Le Tribunal Constitutionnel a rejeté une seconde tentative de l’Autorité de la Concurrence (AdC) dans l’affaire connue sous le nom de ‘cartel bancaire’ pour annuler les amendes de 225 millions d’euros infligées aux banques.
L’arrêté du 25 août indique que le Tribunal Constitutionnel rejette la réclamation du régulateur de la concurrence contre le fait que, en juin, le juge-conseiller Afonso Patrão avait rejeté l’admission du recours que l’AdC avait soumis pour évaluer la constitutionnalité du processus.
Avec cette seconde décision, le Tribunal Constitutionnel refuse de façon définitive d’examiner si l’arrêt du Tribunal de la Relation de Lisbonne, qui a déclaré le processus prescrit, est conforme ou non à la Constitution de la République Portugaise et au droit de l’Union Européenne (UE).

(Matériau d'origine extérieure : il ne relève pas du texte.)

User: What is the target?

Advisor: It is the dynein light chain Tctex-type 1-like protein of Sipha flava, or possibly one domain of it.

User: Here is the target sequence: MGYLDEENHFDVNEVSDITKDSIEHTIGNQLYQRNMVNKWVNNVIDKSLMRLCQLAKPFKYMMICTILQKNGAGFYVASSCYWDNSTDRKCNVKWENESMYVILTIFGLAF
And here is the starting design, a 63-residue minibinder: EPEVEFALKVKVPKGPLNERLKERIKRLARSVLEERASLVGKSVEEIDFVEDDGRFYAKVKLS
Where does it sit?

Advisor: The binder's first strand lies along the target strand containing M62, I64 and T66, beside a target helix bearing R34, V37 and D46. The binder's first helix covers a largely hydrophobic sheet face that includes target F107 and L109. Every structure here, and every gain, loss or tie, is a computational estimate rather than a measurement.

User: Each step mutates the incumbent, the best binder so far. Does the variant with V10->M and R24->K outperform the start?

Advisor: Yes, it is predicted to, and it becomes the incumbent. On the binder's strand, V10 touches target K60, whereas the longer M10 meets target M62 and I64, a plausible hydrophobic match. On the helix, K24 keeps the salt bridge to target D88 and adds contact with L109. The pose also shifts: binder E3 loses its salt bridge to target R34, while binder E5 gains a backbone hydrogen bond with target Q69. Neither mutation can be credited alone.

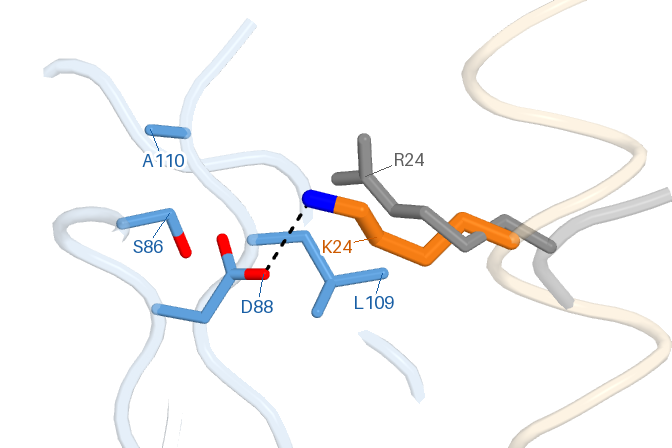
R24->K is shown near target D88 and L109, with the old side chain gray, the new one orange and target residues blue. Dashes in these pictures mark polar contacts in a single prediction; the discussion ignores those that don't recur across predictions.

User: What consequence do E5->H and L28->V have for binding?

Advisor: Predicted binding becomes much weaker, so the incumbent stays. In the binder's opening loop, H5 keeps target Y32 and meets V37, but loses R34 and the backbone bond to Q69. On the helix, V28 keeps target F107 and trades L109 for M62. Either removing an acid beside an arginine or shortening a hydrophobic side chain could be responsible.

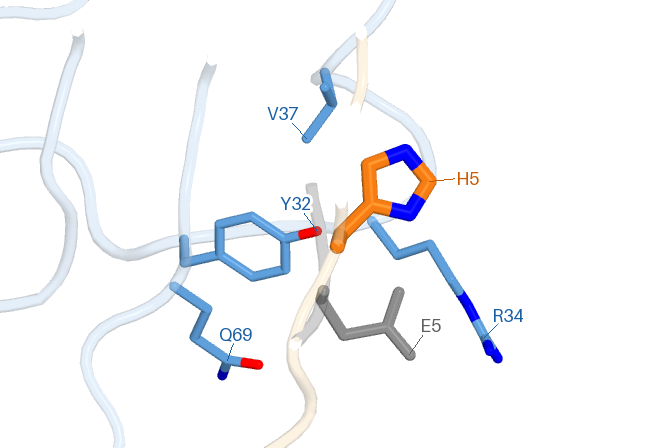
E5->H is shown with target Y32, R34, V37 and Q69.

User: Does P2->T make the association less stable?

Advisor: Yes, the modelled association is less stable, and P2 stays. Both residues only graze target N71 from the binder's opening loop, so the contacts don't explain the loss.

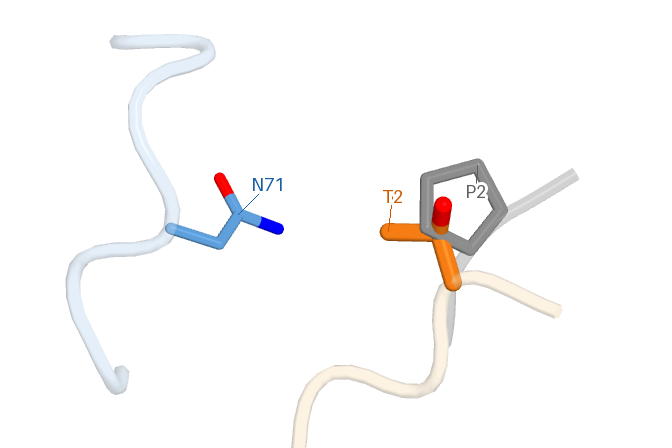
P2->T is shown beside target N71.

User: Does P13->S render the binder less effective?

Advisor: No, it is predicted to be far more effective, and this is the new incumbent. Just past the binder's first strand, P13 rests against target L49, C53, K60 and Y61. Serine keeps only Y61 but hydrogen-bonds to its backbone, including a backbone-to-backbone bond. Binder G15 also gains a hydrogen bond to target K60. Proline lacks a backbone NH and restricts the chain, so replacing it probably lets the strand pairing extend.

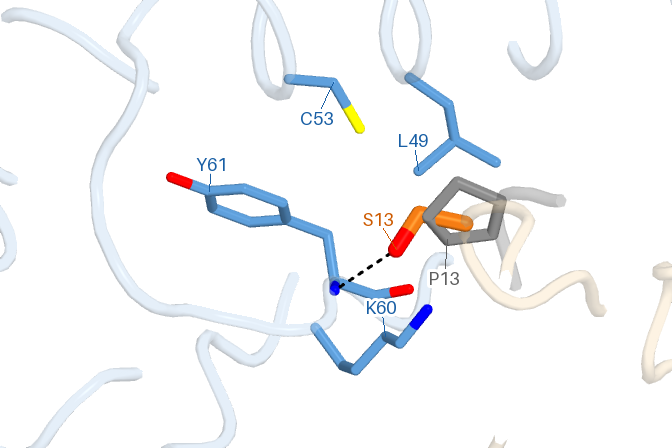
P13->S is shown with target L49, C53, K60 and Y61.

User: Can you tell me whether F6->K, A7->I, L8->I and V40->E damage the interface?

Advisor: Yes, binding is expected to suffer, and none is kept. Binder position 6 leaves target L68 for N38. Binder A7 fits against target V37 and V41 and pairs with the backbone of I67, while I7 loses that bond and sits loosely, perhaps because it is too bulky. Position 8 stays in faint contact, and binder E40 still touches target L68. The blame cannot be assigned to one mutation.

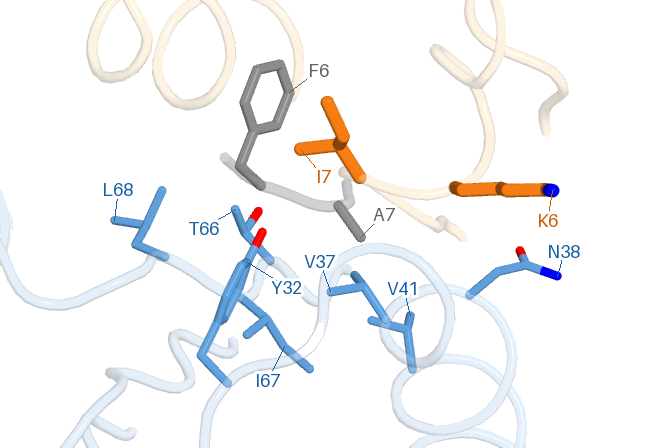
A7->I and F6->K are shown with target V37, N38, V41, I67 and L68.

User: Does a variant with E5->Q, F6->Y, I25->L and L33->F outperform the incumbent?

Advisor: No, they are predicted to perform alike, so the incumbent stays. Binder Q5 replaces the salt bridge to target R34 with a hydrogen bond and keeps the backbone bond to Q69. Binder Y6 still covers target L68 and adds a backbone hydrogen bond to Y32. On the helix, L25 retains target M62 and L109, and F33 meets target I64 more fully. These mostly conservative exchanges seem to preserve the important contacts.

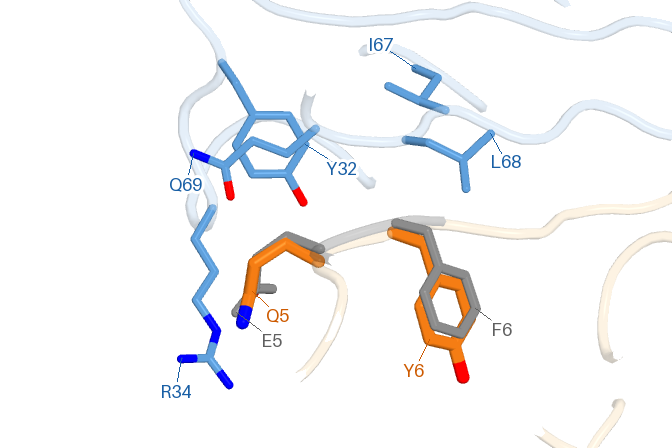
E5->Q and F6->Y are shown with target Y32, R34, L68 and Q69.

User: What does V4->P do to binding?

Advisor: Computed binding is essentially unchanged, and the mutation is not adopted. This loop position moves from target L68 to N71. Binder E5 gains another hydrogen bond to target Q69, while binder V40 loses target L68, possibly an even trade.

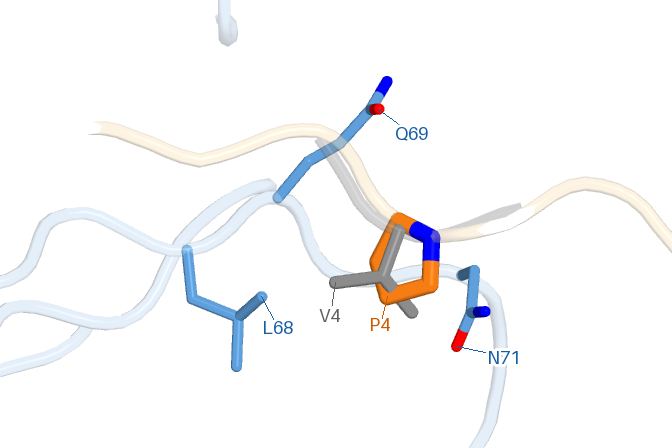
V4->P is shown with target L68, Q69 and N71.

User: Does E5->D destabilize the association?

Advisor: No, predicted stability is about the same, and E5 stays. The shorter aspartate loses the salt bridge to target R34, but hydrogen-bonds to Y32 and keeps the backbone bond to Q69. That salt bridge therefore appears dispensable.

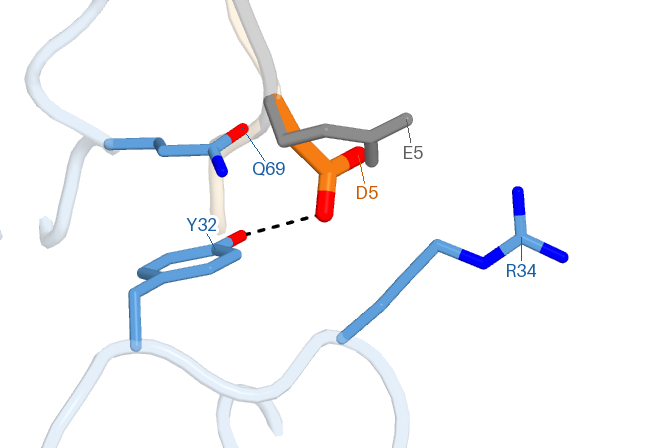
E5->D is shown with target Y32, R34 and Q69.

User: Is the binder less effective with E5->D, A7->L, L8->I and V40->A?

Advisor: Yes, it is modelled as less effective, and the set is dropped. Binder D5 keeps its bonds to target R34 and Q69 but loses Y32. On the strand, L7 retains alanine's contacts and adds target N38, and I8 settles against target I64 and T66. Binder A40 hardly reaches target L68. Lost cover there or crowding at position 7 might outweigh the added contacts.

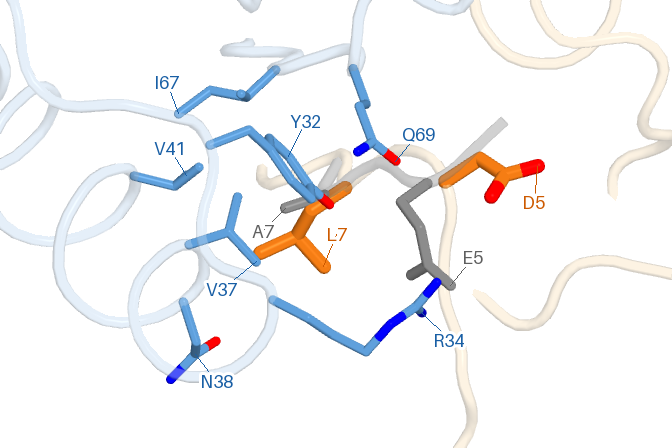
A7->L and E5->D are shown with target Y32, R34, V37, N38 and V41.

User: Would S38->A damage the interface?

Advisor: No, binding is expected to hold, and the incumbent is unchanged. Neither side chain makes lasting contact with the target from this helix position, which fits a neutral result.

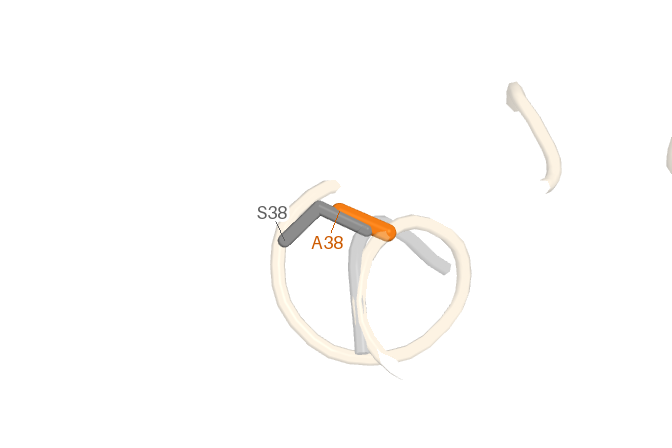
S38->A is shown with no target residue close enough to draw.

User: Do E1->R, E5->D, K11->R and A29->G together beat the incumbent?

Le litige se termine désormais avec cet arrêt, faisant transiter en force de chose jugée la décision du Tribunal de la Relation de Lisbonne qui a déclaré la prescription et qui a annulé les amendes aux 11 banques condamnées par le Tribunal de la Concurrence.
Pour le Tribunal Constitutionnel, la question d’inconstitutionnalité soulevée par l’AdC « n’a pas de nature normative, étant donc inapte à la surveillance concrète de la constitutionnalité ».
Selon l’arrêté, le tribunal considère que l’AdC ne lui a pas demandé « d’interpréter la Constitution en accord avec le droit de l’Union Européenne », mais plutôt d’analyser « la prétendue non-conformité de l’interprétation suivie par le tribunal a quo [Relation de Lisbonne] avec le droit de l’Union Européenne dans un problème d’inconstitutionnalité par rapport, d’une part, à la valeur que la Constitution accorde au droit de l’UE et, d’autre part, à l’efficacité juridictionnelle du droit de l’UE ». Pour cette raison, le tribunal a décidé de rejeter l’analyse de la décision prise par le tribunal de la Relation de Lisbonne.
Le 20 septembre 2024, le Tribunal de la Concurrence a prouvé que, de 2002 à 2013, les principales banques du marché portugais ont agi en « collusion » pour fausser la concurrence et a confirmé les amendes appliquées par l’AdC en 2019.
Dans cette instance, il a été prouvé que les institutions échangeaient régulièrement des informations par téléphone et par email pour envoyer des données aux concurrents sur les ‘spreads’ qu’ils allaient pratiquer et sur les volumes de crédit déjà accordés.
Les banques ont fait appel de la décision de la première instance auprès du Tribunal de la Relation, où un collectif de juges a déclaré la prescription de la contravention, en considérant que pendant la période où le processus a été analysé au Tribunal de Justice de l’Union Européenne (TJUE), le processus n’était pas suspendu pour le calcul du délai de prescription.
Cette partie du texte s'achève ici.